Recycling – Why Isn’t Everyone Doing It?

Yesterday, I put my garbage and recycle bins out for pick up and looked up and down my street. Of the half dozen or so houses with trash cans outside waiting for pick up, I was the only one with recycling bins. All I could think was, What’s wrong with this picture?

Granted, after five years of paying for recycling pick-up, this was the first day I put out recycling for pick-up. I guess I thought it would be a hassle: Clean out the containers, remove labels, and separate the plastic, paper, and glass. Well, it might have been like that five years ago, but times have changed. Two weeks ago, I decided to look on my refuse companies website, www.wm.com. I was amazed to learn that there is something called Commingled Recyclables and Mixed Residential Paper Specifications.

I thought, I know what commingle and mixed mean. I don’t have to separate everything, which is good since I only have three bins. I looked around my house, at the plastic milk containers, liquor bottles, soda cans, empty toilet paper and paper towel rolls, junk mail and advertisements that littered my table tops, and margarine containers. The list seemed endless. For all intents and purposes, it is: Juice bottles, shampoo and conditioner bottles, peanut butter jars, salsa jars. On and on it goes. There was so much I could recycle, and so little that would end up in a landfill. Even the shreddings that come from destroying my personal information are accepted, but they have to be in paper bags or boxes.
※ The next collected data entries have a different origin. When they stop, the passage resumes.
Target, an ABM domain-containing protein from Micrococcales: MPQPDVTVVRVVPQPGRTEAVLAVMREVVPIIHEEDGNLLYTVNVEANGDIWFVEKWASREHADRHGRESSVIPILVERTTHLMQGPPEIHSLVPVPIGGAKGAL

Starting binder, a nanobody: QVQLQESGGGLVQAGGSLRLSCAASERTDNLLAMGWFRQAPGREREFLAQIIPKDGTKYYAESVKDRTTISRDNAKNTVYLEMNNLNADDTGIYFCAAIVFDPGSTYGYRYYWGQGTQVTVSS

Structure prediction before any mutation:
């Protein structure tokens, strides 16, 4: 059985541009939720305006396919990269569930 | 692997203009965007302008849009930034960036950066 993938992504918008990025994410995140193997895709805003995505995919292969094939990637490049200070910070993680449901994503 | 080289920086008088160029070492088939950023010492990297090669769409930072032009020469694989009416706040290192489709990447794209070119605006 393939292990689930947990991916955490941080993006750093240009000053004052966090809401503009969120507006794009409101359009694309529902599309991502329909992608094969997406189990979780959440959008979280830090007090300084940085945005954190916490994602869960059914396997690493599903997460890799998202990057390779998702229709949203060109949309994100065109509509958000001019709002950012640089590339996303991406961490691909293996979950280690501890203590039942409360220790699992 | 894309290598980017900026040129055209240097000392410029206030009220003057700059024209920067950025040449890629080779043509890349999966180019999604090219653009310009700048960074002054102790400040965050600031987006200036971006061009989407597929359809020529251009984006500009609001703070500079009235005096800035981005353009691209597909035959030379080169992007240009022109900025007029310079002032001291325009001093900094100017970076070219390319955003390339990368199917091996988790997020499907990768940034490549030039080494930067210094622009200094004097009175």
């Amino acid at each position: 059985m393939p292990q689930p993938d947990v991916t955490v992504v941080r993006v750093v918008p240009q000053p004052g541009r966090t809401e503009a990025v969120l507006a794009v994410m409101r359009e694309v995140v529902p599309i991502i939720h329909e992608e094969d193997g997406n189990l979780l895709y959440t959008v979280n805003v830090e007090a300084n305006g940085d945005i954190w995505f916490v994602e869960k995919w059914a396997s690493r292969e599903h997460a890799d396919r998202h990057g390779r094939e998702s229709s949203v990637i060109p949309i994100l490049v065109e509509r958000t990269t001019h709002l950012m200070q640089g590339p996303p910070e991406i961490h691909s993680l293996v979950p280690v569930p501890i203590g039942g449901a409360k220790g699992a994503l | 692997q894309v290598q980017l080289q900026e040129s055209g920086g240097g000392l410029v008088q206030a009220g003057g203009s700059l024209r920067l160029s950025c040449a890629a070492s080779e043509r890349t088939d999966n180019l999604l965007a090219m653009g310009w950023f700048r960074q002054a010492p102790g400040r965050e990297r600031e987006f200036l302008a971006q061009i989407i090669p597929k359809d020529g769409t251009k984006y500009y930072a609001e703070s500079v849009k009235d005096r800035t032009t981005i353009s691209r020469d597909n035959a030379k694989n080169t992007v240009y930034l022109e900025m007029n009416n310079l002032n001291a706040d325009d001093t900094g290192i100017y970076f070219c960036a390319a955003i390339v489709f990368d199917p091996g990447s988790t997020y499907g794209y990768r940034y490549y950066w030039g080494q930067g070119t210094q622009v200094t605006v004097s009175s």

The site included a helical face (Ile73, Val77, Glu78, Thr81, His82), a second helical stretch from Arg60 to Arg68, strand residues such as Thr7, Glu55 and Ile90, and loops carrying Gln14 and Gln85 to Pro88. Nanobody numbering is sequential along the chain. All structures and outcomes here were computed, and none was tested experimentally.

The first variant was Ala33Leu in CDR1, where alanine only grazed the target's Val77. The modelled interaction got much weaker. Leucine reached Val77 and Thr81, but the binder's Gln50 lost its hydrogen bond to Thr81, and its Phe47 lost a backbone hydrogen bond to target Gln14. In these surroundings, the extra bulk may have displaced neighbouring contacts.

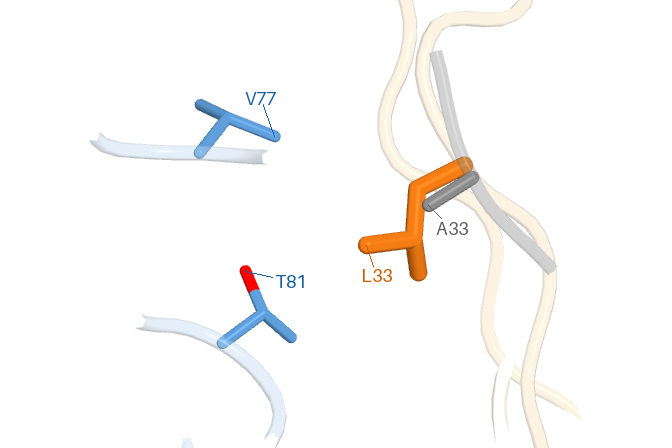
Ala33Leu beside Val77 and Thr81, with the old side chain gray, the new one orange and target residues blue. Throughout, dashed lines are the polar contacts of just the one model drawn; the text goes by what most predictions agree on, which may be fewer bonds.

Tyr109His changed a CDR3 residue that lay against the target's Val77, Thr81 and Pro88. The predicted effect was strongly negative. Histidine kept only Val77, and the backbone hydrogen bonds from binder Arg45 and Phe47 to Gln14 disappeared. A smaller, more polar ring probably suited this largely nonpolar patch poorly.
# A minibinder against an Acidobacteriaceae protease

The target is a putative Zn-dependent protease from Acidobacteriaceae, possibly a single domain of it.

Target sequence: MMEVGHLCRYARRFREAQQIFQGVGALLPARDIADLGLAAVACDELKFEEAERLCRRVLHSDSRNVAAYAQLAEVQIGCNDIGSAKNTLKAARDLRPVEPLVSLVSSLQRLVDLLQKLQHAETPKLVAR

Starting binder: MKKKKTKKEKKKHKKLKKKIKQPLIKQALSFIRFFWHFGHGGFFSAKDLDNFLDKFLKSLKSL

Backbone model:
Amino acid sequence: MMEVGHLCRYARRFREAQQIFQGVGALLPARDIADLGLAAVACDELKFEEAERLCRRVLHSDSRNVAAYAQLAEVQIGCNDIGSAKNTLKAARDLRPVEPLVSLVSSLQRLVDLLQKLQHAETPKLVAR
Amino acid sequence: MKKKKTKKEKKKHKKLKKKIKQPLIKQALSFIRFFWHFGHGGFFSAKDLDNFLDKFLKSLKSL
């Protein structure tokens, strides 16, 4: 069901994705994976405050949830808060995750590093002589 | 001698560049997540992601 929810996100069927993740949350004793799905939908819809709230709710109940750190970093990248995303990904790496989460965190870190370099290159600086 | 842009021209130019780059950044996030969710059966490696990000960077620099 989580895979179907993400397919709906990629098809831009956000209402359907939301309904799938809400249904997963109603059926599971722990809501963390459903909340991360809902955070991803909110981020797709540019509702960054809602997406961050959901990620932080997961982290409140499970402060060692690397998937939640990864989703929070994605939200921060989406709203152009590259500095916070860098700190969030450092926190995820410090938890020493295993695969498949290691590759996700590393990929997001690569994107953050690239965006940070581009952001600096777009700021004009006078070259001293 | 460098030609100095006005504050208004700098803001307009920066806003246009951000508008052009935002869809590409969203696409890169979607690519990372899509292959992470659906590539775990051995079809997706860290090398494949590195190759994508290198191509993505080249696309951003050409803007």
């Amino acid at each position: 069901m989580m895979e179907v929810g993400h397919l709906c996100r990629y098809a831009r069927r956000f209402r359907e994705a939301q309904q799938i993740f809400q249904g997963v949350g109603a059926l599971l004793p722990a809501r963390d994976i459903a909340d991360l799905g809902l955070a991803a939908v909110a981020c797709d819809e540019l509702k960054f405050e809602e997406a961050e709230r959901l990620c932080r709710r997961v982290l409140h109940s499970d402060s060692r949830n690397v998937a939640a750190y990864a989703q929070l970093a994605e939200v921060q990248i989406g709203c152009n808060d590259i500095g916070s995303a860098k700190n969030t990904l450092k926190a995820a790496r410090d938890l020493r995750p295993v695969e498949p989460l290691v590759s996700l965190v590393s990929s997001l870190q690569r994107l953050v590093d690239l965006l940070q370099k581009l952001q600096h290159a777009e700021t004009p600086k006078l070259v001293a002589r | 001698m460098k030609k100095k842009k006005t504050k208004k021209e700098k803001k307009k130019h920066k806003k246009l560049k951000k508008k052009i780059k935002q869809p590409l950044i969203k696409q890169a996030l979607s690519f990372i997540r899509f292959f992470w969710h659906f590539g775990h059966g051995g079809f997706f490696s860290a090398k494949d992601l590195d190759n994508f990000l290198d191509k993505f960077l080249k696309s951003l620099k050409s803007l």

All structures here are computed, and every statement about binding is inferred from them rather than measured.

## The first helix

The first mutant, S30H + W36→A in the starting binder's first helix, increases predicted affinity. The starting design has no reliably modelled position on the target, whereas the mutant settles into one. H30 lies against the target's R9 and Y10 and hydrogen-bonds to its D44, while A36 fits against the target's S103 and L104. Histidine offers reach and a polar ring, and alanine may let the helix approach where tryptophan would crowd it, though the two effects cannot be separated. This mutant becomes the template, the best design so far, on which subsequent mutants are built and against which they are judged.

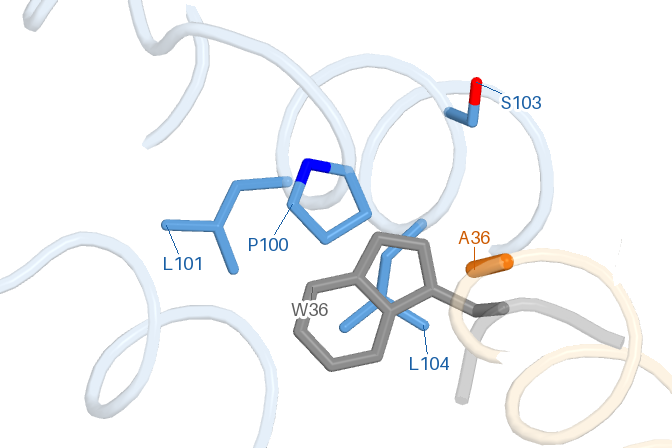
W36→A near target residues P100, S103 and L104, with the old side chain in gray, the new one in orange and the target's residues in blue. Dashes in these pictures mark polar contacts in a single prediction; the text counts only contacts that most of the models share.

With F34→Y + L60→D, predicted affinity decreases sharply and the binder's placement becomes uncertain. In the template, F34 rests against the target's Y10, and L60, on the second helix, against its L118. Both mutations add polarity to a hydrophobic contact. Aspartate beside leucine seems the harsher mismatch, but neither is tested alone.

So, for the last two weeks, that’s what I did. If it was not on my list of acceptable items that I printed from www.wm.com, it went into the trash. If it was, it went into a bin. I was amazed at how easy it was. I put the bins in my kitchen. Yes, I know, it is a bit unsightly, but I figure if they are right there when I empty a container, I am more likely to put them in the recycle bin. And, I did. Empty a container, toss the top in the trash, toss the container in a bin. I do separate paper/cardboard from glass, plastic, and aluminum. Right now they don’t take plastic bags, even though some have the HDPE symbol on them or the trays that meat comes in. Maybe at a later date.

I searched the Internet to find how many trees it takes to make paper. This is what I found at www.tappi.org (Tappi is a “[p]rofessional organization dedicated to the pulp and paper industries”) who got it from A Tree for Each American, AmericanForest & Paper Association, Washington, DC:

“[L]et’s assume that the following paper products have been produced using 100 percent hardwood. A cord of wood is approximately 8 feet wide, 4 feet deep, and 4 feet high. A cord of air-dried, dense hardwood (oak, hickory, etc.) weighs roughly 2 tons, about 15-20 percent of which is water.

“It has been estimated that one cord of this wood will yield one of these approximate quantities of products:

– 1,000-2,000 pounds of paper (depending on the process)

– 942 100-page, hard-cover books

– 61,370 No. 10 business envelopes

– 4,384,000 commemorative-sized postage stamps

– 460,000 personal checks

– 1,200 copies of National Geographic

– 2,700 copies of an average daily newspaper”

They go on to say that 1.5 billion seedlings are planted every year, which means about 4 million trees daily, five trees for every single person in America. Oh, and “[t]rees are a renewable resource” and there are more trees now than 70 years ago.

Now, Tappi is obviously biased. And, that’s okay. But, if we were to recycle paper, shouldn’t that mean that more trees can be used for lumber to build houses, which should theoretically bring down lumber prices? Just a thought.

Then there is the plastic, glass, and aluminum. Those are not renewable resources, and they are not biodegradable, which means that when they go into a landfill, they stay in the landfill. According to the Environmental Protection Agency, landfills product methane, which is “a greenhouse gas that remains in the atmosphere for approximately 9-15 years. Methane is over 20 times more effective in trapping heat in the atmosphere than carbon dioxide (CO2) over a 100-year period…” (www.epa.gov) So, while everyone is screaming “greenhouse gasses are going to kill us all,” why are we not doing more to reduce what goes into landfills?

Now, if you don’t want to pay your refuse collector to pick up your recyclables, you can take your recyclables to a local recycling center. You will love the way you feel when you know you have done your part for the environment. If you have kids, make it a family thing. Lead by example. Show hour kids how easy it is to do their part for our environment.

It is so easy, it is almost laughable. Instead of throwing it into container A (trash can), throw it into container B, C, or D (your recycle bins)!